“Despite these important features, proteases have not been widely adopted as human therapeutics,” said Liu, “primarily because of the lack of a technology to generate proteases that cleave protein targets of our choosing.”

But Liu used a technological invention from his lab: a platform that rapidly evolves novel proteins with valuable features. PACE, Liu said, can evolve dozens of generations of proteins a day with minimal human intervention. Using PACE, the team first taught so-called “promiscuous” proteases — those that naturally target a wide swath of proteins — to stop cutting certain targets and become far more selective. When that worked, they moved on to the bigger challenge: teaching a protease to only recognize an entirely new target, one outside its natural wheelhouse.

“At the outset,” said Blum, “we didn’t know if it was even feasible to take this unique class of proteases and evolve them or teach them to cleave something new because that had never been done before.”

But the proteases outperformed the team’s expectations. With PACE, they evolved four proteases from three families of botulinum toxin; all four had no detected activity on their original targets and cut their new targets with a high level of specificity (ranging from 218- to more than 11 million-fold). The proteases also retained their valuable ability to enter cells. “You end up with a powerful tool to do intracellular therapy,” said Blum. “In theory.”

“In theory” because, while this work provides a strong foundation for the rapid generation of many new proteases with new capabilities, far more work needs to be done before such proteases can be used to treat humans. There are other limitations, too: The proteins are not ideal as treatments for chronic diseases because, over time, the body’s immune system will recognize them as alien substances and attack and defuse them. While botulinum toxin lasts longer than most proteins in cells (up to three months, as opposed to the typical protein life cycle of hours or days), the team’s evolved proteins might end up with shorter lifetimes, which could diminish their effectiveness.

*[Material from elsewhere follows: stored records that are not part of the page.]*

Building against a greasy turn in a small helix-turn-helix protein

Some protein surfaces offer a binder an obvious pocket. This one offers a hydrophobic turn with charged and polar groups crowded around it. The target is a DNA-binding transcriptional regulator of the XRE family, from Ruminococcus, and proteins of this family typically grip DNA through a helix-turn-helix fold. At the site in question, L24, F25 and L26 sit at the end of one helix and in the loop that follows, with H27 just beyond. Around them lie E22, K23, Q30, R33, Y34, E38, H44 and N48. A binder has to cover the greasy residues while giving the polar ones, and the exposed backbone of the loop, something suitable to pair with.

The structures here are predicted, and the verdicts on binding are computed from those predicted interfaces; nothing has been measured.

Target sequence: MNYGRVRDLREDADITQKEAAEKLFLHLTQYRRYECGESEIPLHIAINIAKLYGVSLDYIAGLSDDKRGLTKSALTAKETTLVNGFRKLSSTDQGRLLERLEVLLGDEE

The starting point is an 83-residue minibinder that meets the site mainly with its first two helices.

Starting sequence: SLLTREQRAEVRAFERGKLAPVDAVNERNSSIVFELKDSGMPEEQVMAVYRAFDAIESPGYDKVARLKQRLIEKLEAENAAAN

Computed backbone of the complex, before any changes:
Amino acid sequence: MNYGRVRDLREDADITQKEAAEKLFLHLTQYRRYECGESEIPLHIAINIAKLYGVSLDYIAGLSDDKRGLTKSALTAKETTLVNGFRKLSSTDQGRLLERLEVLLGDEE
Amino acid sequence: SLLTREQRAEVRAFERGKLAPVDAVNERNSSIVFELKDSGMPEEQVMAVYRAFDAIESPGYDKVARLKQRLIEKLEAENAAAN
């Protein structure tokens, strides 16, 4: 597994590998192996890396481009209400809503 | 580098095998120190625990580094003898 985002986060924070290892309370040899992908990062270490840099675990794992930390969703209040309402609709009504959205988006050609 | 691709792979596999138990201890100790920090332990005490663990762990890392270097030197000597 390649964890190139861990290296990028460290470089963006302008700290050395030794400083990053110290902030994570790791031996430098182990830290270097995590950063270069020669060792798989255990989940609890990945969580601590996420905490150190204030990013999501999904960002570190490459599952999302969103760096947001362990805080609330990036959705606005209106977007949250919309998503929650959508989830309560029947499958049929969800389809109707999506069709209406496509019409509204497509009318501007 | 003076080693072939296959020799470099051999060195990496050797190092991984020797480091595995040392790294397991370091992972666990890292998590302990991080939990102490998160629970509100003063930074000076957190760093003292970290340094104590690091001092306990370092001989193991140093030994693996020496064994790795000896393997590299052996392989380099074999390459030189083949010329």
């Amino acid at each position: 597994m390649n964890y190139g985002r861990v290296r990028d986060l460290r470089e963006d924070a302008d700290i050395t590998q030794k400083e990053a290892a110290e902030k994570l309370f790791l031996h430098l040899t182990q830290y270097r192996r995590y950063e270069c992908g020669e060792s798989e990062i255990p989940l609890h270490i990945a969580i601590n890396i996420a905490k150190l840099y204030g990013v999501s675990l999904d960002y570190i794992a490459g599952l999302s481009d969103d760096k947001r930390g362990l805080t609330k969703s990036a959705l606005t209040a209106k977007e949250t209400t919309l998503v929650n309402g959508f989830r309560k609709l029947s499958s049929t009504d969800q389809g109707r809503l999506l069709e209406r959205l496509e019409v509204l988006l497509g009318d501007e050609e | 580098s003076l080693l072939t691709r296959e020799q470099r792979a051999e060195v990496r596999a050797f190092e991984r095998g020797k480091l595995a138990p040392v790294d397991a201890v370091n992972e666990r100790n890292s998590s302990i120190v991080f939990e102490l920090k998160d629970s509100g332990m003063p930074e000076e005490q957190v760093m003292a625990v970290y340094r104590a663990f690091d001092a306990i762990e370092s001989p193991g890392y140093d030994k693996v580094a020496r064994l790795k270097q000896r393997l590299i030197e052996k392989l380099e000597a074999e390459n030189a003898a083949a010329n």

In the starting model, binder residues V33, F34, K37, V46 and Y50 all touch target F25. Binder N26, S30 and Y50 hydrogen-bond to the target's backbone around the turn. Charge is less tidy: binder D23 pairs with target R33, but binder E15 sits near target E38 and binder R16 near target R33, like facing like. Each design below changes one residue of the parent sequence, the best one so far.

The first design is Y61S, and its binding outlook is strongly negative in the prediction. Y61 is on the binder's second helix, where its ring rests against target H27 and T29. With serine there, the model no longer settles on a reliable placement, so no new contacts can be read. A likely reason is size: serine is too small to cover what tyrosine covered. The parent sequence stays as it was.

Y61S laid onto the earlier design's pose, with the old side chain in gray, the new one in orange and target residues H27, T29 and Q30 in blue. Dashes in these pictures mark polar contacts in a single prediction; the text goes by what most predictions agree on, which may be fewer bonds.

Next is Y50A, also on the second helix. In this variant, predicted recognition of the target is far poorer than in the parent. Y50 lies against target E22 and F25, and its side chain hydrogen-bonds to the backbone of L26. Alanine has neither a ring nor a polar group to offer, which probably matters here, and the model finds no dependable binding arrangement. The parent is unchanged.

Still, since the immune system takes time to identify foreign substances, the proteases could be effective for temporary treatments. And, to sidestep the immune response, the team is also looking to evolve other classes of mammalian proteases since the human body is less likely to attack proteins that resemble their own. Because their work on botulinum toxin proteases proved so successful, the team plans to continue to tinker with those, too. This means continuing their fruitful collaboration with HMS’s Dong, who not only has the required permission from the Centers for Disease Control to work with botulinum toxin, but also provides critical perspective on the potential medical applications and targets for the proteases.

“We’re still trying to understand the system’s limitations,” said Blum, “but in an ideal world, we can think about using these toxins to theoretically cleave any protein of interest.” They just have to choose which proteins to go after next.